Records drawn from a dataset
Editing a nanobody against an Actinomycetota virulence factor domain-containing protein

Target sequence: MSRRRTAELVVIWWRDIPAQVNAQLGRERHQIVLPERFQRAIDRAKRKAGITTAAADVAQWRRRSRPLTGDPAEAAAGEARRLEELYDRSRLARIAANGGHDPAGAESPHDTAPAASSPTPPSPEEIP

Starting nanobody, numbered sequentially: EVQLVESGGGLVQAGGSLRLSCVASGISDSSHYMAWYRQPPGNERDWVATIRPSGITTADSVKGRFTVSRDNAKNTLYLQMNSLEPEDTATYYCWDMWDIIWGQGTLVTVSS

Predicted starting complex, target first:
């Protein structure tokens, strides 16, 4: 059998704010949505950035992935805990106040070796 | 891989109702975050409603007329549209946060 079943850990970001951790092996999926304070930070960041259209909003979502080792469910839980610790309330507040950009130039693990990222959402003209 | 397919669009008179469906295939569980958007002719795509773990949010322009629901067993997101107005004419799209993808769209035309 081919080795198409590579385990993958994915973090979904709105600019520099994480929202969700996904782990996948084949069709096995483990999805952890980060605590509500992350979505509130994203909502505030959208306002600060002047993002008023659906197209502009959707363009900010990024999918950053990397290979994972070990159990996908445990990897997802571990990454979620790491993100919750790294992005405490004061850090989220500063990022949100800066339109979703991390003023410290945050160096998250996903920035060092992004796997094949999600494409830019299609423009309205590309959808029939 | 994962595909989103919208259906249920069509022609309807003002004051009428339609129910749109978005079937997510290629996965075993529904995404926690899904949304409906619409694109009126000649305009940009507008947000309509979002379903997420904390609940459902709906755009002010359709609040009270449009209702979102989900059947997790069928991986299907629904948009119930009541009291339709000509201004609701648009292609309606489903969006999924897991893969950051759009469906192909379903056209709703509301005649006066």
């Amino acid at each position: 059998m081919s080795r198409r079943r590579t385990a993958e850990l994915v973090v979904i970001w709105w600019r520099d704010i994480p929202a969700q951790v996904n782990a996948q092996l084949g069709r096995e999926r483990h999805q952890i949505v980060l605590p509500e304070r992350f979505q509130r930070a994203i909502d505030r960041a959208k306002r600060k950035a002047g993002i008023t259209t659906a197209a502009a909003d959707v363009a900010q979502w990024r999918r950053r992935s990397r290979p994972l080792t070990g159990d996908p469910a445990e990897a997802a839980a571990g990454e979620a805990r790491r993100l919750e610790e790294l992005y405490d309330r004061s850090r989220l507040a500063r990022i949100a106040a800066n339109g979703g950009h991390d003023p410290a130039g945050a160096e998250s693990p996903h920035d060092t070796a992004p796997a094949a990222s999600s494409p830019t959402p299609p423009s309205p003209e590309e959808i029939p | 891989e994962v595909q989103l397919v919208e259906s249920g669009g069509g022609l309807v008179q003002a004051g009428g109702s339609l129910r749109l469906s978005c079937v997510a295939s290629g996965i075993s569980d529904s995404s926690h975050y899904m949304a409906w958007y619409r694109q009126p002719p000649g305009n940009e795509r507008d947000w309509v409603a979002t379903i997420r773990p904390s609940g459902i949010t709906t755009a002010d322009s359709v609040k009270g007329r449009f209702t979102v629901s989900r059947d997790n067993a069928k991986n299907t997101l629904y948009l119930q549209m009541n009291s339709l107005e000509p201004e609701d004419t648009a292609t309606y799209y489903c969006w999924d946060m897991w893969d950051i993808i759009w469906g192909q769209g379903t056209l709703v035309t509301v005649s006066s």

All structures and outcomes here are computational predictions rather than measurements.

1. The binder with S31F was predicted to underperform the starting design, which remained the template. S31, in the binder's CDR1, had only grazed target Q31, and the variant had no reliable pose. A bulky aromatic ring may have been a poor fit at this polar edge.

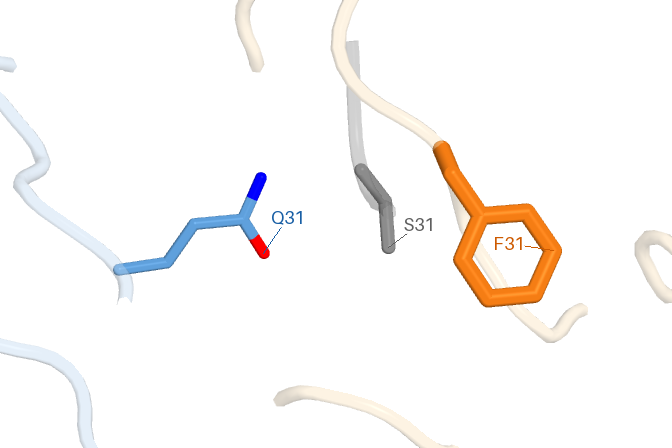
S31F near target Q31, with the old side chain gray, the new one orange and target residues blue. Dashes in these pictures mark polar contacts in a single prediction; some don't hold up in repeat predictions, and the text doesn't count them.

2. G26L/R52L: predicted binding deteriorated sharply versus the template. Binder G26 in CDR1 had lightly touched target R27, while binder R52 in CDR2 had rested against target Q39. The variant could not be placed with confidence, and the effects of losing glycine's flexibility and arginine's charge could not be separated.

*WHAT THE TASK ASKS:* Because pictures are not wanted, give every entry above again exactly without them.

*FINISHED TASK:*
Editing a nanobody against an Actinomycetota virulence factor domain-containing protein

Target sequence: MSRRRTAELVVIWWRDIPAQVNAQLGRERHQIVLPERFQRAIDRAKRKAGITTAAADVAQWRRRSRPLTGDPAEAAAGEARRLEELYDRSRLARIAANGGHDPAGAESPHDTAPAASSPTPPSPEEIP

Starting nanobody, numbered sequentially: EVQLVESGGGLVQAGGSLRLSCVASGISDSSHYMAWYRQPPGNERDWVATIRPSGITTADSVKGRFTVSRDNAKNTLYLQMNSLEPEDTATYYCWDMWDIIWGQGTLVTVSS

Predicted starting complex, target first:
């Protein structure tokens, strides 16, 4: 059998704010949505950035992935805990106040070796 | 891989109702975050409603007329549209946060 079943850990970001951790092996999926304070930070960041259209909003979502080792469910839980610790309330507040950009130039693990990222959402003209 | 397919669009008179469906295939569980958007002719795509773990949010322009629901067993997101107005004419799209993808769209035309 081919080795198409590579385990993958994915973090979904709105600019520099994480929202969700996904782990996948084949069709096995483990999805952890980060605590509500992350979505509130994203909502505030959208306002600060002047993002008023659906197209502009959707363009900010990024999918950053990397290979994972070990159990996908445990990897997802571990990454979620790491993100919750790294992005405490004061850090989220500063990022949100800066339109979703991390003023410290945050160096998250996903920035060092992004796997094949999600494409830019299609423009309205590309959808029939 | 994962595909989103919208259906249920069509022609309807003002004051009428339609129910749109978005079937997510290629996965075993529904995404926690899904949304409906619409694109009126000649305009940009507008947000309509979002379903997420904390609940459902709906755009002010359709609040009270449009209702979102989900059947997790069928991986299907629904948009119930009541009291339709000509201004609701648009292609309606489903969006999924897991893969950051759009469906192909379903056209709703509301005649006066």
């Amino acid at each position: 059998m081919s080795r198409r079943r590579t385990a993958e850990l994915v973090v979904i970001w709105w600019r520099d704010i994480p929202a969700q951790v996904n782990a996948q092996l084949g069709r096995e999926r483990h999805q952890i949505v980060l605590p509500e304070r992350f979505q509130r930070a994203i909502d505030r960041a959208k306002r600060k950035a002047g993002i008023t259209t659906a197209a502009a909003d959707v363009a900010q979502w990024r999918r950053r992935s990397r290979p994972l080792t070990g159990d996908p469910a445990e990897a997802a839980a571990g990454e979620a805990r790491r993100l919750e610790e790294l992005y405490d309330r004061s850090r989220l507040a500063r990022i949100a106040a800066n339109g979703g950009h991390d003023p410290a130039g945050a160096e998250s693990p996903h920035d060092t070796a992004p796997a094949a990222s999600s494409p830019t959402p299609p423009s309205p003209e590309e959808i029939p | 891989e994962v595909q989103l397919v919208e259906s249920g669009g069509g022609l309807v008179q003002a004051g009428g109702s339609l129910r749109l469906s978005c079937v997510a295939s290629g996965i075993s569980d529904s995404s926690h975050y899904m949304a409906w958007y619409r694109q009126p002719p000649g305009n940009e795509r507008d947000w309509v409603a979002t379903i997420r773990p904390s609940g459902i949010t709906t755009a002010d322009s359709v609040k009270g007329r449009f209702t979102v629901s989900r059947d997790n067993a069928k991986n299907t997101l629904y948009l119930q549209m009541n009291s339709l107005e000509p201004e609701d004419t648009a292609t309606y799209y489903c969006w999924d946060m897991w893969d950051i993808i759009w469906g192909q769209g379903t056209l709703v035309t509301v005649s006066s």

All structures and outcomes here are computational predictions rather than measurements.

1. The binder with S31F was predicted to underperform the starting design, which remained the template. S31, in the binder's CDR1, had only grazed target Q31, and the variant had no reliable pose. A bulky aromatic ring may have been a poor fit at this polar edge.

S31F near target Q31, with the old side chain gray, the new one orange and target residues blue. Dashes in these pictures mark polar contacts in a single prediction; some don't hold up in repeat predictions, and the text doesn't count them.

2. G26L/R52L: predicted binding deteriorated sharply versus the template. Binder G26 in CDR1 had lightly touched target R27, while binder R52 in CDR2 had rested against target Q39. The variant could not be placed with confidence, and the effects of losing glycine's flexibility and arginine's charge could not be separated.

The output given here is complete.